Monday, February 20, 2017

Life on hold

This is one of several posts I made when everything was happening, when he got really sick, and I put them all on hold and didn't publish them. I wrote them for me, to chronicle everything, but I realized that they need to be shared, that the world according to Jennifer in the life of a caregiver needs to be spoken.
welcome to the beginning of the end.






Life as a mom to littles was great. Ups and downs, full of heartache, tears, and entertainment. Sometimes I would just scratch my head at things they said and go along with the game.
They are college kids now and amazing young adults. I couldn't be more proud of them.
Having married a man older than me and with chronic health conditions I knew life was heading in a different direction.

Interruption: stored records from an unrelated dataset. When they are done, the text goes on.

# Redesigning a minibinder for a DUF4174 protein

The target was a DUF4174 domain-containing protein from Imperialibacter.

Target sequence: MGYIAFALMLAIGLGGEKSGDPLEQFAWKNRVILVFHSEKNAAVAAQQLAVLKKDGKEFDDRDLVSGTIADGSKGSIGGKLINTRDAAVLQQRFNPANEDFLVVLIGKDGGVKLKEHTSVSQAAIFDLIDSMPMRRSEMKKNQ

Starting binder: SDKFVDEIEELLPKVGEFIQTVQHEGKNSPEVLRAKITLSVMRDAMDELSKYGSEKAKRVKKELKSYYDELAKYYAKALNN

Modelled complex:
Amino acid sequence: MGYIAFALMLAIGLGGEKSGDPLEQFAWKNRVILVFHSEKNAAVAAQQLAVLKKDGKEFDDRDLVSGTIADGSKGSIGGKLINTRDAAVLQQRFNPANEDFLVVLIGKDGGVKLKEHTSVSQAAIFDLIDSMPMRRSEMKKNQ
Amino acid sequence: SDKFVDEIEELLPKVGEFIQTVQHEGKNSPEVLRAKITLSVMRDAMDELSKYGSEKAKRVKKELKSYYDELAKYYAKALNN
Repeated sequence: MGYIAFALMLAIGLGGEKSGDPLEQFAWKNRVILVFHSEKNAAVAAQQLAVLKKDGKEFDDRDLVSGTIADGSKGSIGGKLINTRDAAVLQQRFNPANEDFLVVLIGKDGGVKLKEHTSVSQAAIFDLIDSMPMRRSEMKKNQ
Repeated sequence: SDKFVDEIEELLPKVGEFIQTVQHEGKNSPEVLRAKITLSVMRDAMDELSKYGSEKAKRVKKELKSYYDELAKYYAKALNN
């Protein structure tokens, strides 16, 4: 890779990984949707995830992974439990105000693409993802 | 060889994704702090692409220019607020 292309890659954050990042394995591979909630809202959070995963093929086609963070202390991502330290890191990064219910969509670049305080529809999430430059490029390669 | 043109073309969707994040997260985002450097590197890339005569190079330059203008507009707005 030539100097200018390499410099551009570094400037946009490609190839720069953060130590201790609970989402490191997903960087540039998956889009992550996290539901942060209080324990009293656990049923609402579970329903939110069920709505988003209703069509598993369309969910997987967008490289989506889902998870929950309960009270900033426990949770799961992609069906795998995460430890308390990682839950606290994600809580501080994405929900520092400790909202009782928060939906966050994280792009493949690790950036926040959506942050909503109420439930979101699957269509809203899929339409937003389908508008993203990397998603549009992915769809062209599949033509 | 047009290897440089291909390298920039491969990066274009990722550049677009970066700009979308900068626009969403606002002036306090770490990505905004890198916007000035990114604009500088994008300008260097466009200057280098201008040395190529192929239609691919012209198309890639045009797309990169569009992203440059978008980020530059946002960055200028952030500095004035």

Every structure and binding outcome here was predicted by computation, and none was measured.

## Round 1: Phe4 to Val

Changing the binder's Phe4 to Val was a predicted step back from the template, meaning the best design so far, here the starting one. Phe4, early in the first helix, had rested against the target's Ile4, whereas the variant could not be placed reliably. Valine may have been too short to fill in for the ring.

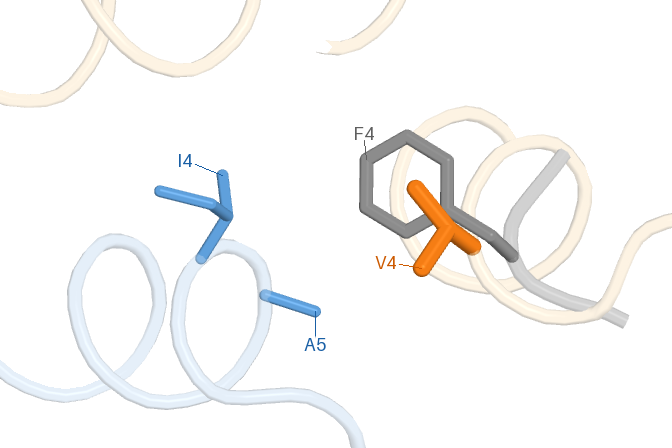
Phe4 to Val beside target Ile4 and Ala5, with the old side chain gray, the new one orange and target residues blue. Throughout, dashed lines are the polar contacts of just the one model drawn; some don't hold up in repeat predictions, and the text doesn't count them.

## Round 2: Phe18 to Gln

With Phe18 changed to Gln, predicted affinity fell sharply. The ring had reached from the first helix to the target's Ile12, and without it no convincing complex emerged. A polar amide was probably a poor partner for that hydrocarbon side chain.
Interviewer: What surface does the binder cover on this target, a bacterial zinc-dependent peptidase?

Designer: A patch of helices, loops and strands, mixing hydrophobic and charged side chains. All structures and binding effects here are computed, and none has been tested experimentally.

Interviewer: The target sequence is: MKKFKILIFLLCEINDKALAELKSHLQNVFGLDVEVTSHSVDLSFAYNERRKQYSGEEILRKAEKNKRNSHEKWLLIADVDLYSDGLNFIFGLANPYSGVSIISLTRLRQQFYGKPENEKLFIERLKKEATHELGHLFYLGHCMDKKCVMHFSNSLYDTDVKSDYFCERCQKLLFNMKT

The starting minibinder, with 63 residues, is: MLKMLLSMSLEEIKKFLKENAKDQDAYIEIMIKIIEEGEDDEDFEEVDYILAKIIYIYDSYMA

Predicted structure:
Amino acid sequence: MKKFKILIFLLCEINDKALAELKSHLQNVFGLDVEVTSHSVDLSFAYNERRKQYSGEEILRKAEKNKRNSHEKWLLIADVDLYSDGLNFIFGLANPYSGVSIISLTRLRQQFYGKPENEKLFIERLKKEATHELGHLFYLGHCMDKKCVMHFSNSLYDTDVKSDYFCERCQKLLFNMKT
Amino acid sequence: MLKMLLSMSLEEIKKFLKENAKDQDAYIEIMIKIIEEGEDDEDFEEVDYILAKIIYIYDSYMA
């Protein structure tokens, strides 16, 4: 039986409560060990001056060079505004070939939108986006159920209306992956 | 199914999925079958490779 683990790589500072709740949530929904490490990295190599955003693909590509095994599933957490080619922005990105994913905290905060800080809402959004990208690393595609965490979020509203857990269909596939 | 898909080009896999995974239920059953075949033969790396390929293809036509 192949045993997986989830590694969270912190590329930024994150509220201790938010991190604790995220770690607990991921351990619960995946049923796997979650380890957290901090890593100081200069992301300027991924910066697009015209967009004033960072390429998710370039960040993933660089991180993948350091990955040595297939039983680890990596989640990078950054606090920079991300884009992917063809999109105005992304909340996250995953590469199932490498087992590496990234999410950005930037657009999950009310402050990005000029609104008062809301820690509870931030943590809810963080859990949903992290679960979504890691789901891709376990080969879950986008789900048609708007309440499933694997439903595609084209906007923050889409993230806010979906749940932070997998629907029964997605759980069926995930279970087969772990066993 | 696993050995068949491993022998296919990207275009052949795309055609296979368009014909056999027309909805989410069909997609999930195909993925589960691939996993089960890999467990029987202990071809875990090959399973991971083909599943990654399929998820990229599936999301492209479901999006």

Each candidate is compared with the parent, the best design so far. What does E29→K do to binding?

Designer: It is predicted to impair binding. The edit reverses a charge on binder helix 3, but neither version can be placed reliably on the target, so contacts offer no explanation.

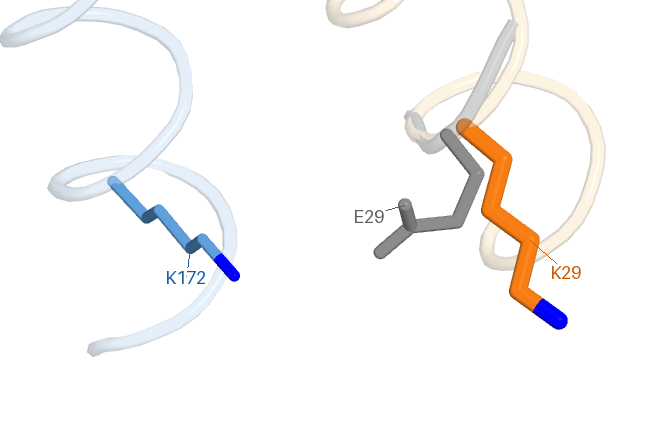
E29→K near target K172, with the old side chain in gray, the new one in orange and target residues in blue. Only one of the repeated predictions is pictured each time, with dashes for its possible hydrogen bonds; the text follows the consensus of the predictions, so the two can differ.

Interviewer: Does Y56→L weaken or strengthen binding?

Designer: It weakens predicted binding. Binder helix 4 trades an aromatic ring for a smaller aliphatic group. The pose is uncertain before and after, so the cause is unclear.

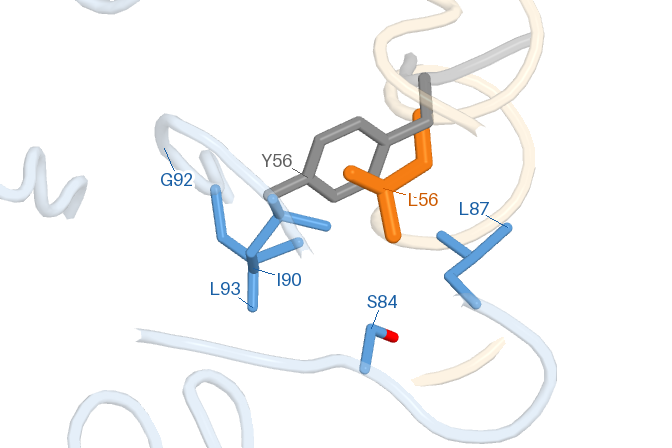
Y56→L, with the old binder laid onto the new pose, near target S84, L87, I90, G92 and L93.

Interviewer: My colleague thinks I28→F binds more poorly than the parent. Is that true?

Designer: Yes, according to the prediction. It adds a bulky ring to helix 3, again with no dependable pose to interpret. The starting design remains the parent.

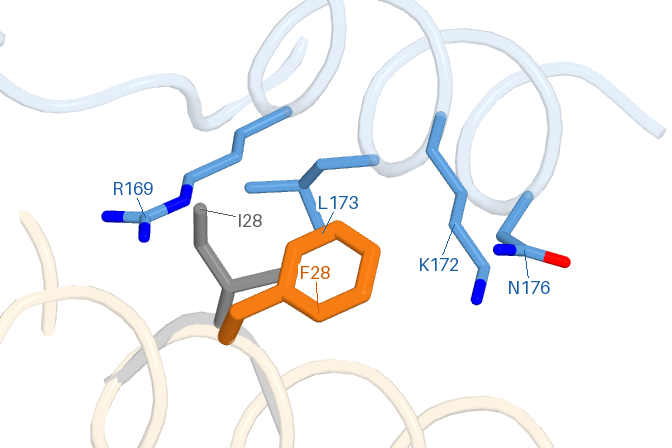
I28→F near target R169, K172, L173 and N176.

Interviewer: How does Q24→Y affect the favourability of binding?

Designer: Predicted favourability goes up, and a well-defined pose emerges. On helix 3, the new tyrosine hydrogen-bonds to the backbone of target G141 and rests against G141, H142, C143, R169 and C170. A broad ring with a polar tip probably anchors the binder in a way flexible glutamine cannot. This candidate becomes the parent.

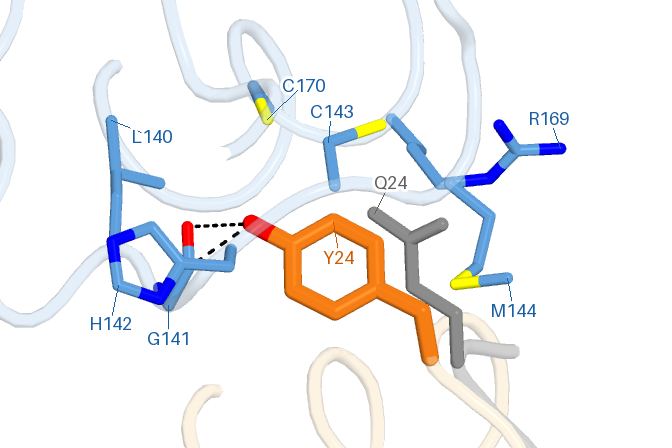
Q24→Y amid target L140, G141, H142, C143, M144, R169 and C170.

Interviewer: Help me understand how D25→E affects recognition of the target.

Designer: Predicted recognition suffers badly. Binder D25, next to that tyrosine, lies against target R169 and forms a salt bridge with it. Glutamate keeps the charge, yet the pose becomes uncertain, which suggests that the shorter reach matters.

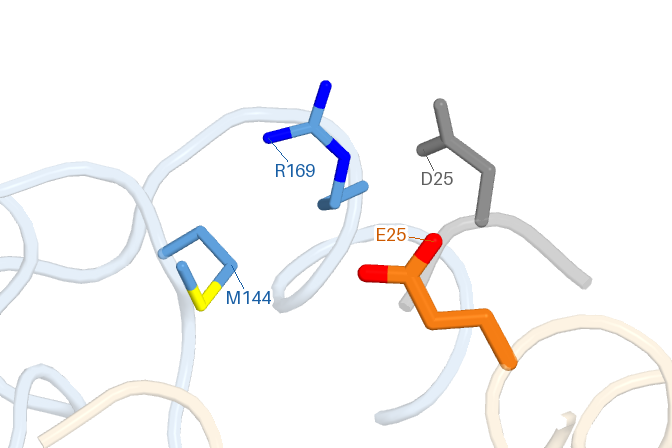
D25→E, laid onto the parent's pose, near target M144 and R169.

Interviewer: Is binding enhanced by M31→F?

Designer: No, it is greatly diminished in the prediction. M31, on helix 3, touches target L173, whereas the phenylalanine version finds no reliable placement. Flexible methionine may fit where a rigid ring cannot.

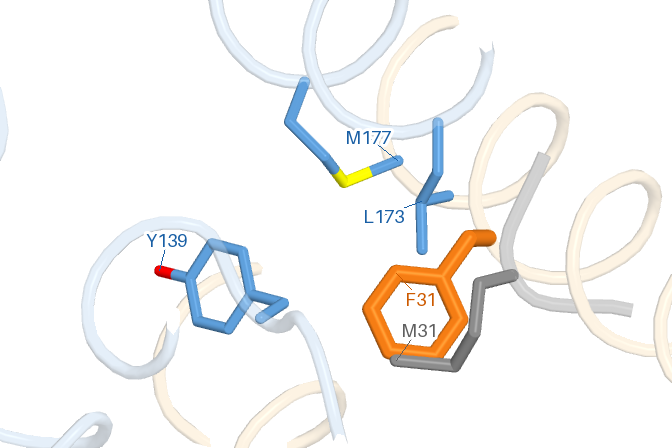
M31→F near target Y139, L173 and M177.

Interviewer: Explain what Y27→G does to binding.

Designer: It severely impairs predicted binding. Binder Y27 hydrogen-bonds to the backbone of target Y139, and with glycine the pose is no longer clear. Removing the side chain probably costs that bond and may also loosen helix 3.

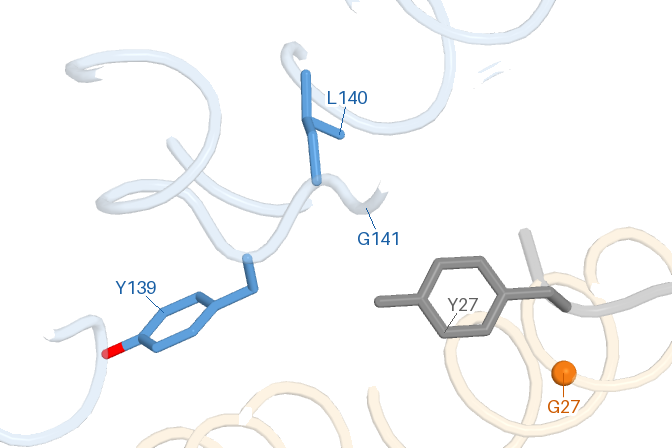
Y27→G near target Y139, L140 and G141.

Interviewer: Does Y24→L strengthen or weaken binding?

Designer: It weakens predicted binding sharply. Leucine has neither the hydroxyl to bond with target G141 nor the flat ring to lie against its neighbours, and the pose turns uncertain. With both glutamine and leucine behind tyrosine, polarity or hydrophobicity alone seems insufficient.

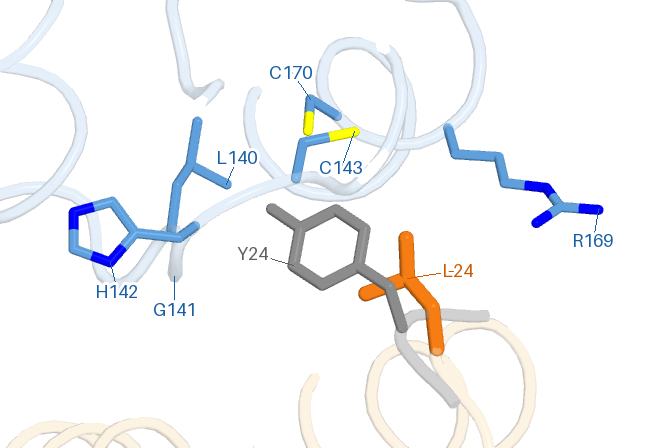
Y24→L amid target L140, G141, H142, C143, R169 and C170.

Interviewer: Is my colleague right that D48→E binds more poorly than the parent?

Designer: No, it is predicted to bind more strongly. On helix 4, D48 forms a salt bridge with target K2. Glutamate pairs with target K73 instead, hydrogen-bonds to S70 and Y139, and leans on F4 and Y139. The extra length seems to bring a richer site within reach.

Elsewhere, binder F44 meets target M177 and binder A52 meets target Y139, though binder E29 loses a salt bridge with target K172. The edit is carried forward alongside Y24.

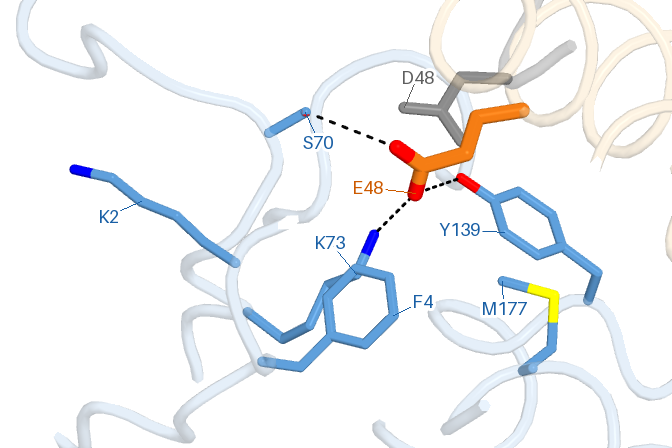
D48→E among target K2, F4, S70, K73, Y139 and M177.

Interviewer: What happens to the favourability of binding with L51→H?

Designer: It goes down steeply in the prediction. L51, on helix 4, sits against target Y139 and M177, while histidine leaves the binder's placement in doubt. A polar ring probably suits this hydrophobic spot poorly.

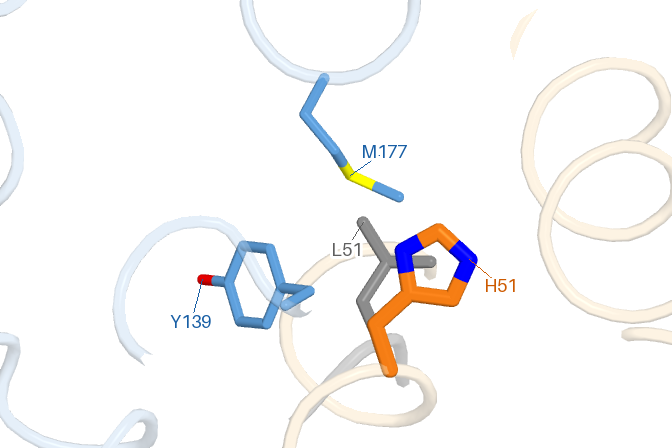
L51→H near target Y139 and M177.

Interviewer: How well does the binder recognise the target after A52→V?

Things have hit a wall I think.
Sept. 12 Lee had a cystoscopy. He had been dealing with a kidney stone and they wanted to check things out. Per protocol he was on 2 antibiotics for 3 days afterward to prevent possible infection. For those three days he was fine, relatively speaking. Day 4 he started to decompensate. Sept. 20th he woke up with a low grade temp and vomiting. At that point I made the connection, with those symptoms, plus increased confusion, maybe he still managed to get a UTI. Into urgent care at the VA hospital. He saw a great doctor(that I happened to work with in the past when he was the medical director of a facility I worked at) who also thought UTI, did labs, gave him fluids for slight dehydration(an ongoing battle withe Parkinsons patients), and ordered a week course of a stronger broad spectrum antibiotic. I took him home, content with that course of action, and for a few days he almost seemed like he was improving. It didn't last though.
The night of Sept 24th into the morning of Sept 25th saw him fall 6 times. He was not cooperating with me and dad trying to get him up. He was yelling and combative. Pushing me, and even hitting me a few times. We finally got him back to bed the last time and he stayed, but didn't sleep. A very restless night and I got very little sleep also. I decided laying in bed listening to him making no sense that when morning came we would be heading back to the urgent care. Dad helped me get him dressed, upstairs, in to the truck and off we went.

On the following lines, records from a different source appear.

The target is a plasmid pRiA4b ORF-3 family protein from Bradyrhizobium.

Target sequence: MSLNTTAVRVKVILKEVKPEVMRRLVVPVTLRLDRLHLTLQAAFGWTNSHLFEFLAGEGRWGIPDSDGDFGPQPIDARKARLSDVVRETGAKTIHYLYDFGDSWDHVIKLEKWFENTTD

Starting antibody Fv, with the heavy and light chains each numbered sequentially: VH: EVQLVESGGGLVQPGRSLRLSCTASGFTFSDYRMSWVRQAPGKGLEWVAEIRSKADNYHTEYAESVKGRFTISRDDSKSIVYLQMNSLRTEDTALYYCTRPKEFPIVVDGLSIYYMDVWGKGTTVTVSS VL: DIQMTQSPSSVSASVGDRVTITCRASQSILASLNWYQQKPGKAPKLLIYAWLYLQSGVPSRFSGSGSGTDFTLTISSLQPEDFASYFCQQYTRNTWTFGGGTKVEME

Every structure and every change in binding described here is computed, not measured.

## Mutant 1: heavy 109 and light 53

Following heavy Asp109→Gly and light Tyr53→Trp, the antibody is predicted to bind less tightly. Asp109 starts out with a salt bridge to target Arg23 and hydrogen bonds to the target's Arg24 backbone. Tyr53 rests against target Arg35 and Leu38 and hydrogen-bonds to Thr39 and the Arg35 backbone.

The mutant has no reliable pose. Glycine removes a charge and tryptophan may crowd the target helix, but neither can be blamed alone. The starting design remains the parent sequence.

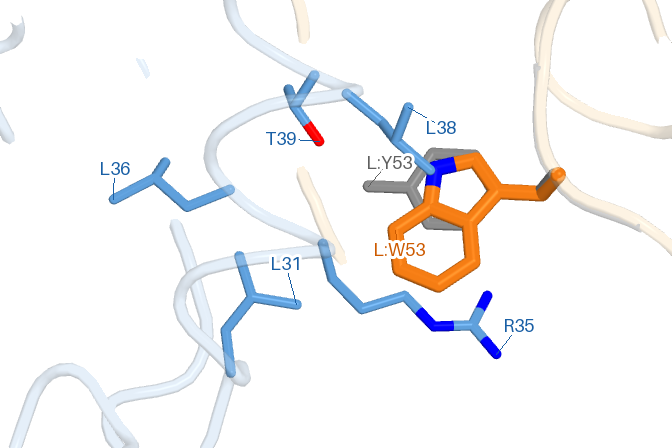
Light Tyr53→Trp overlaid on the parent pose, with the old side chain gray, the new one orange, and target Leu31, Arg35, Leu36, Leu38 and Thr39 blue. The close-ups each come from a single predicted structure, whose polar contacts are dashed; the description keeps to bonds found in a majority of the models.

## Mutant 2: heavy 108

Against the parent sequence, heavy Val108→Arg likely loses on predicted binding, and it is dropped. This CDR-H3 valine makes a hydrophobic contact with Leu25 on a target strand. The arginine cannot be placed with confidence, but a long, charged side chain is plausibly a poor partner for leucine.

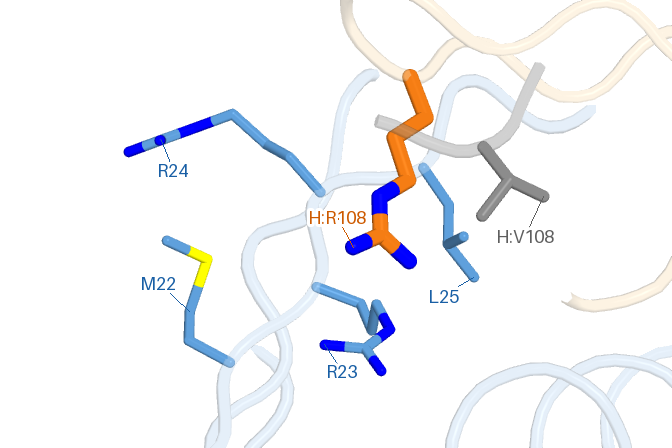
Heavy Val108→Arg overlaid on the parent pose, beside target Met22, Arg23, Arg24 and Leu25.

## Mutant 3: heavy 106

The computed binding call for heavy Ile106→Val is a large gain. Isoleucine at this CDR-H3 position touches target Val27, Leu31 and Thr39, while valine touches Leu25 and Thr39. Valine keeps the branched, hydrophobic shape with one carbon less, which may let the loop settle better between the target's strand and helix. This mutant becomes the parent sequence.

Different doc, same routine. Its an easy assumption to make when an elderly person with dementia has a sudden worsening of symptoms, and 90% of the time they are correct. But when the UA says there is absolutely no indication of an infection it leaves you scratching your head thinking "now what". More labs, a CT and everything normal.
lots of talking with the doc when he says " I don't know but he does at the very least need a couple weeks of inpatient rehab".
I was left to "discuss" it with Lee and make the decision, doctor speak for we know he's not here mentally but decisions need made, I'm going to give you time to think about it.
I was given two options. Take him home and call his social worker/case manager the next morning and work on admit from home to the CLC(community living center, an inpatient place for veteran's to get rehab or respite care), which could take a couple weeks, or we could admit him to the hospital and start the next day on transfer to the CLC, which would be a lot faster. I didn't want to say admit him. Medically he was stable with no real reason to admit him. I had a hard time taking a bed from someone else that might need it more. The sweet doctor said the right thing though. In just a few words he alleviated my concerns and hesitation... "I have no problems admitting him if you are unable to keep him at home safely". All concerns gone, replaced with relief and sorrow. You see, a few days before this all happened I got home from work to find Lee upset. He was scared I was going to send him away, to lock him up, to put him in a home. Stupid me told him no, he wasn't bad enough for that, but one day he would be. That day would come when I could no long care for him at home, for his safety, mine, and I would not be able to meet his physical needs.
I didn't know that I would be going back on my word, that day had come sooner than expected.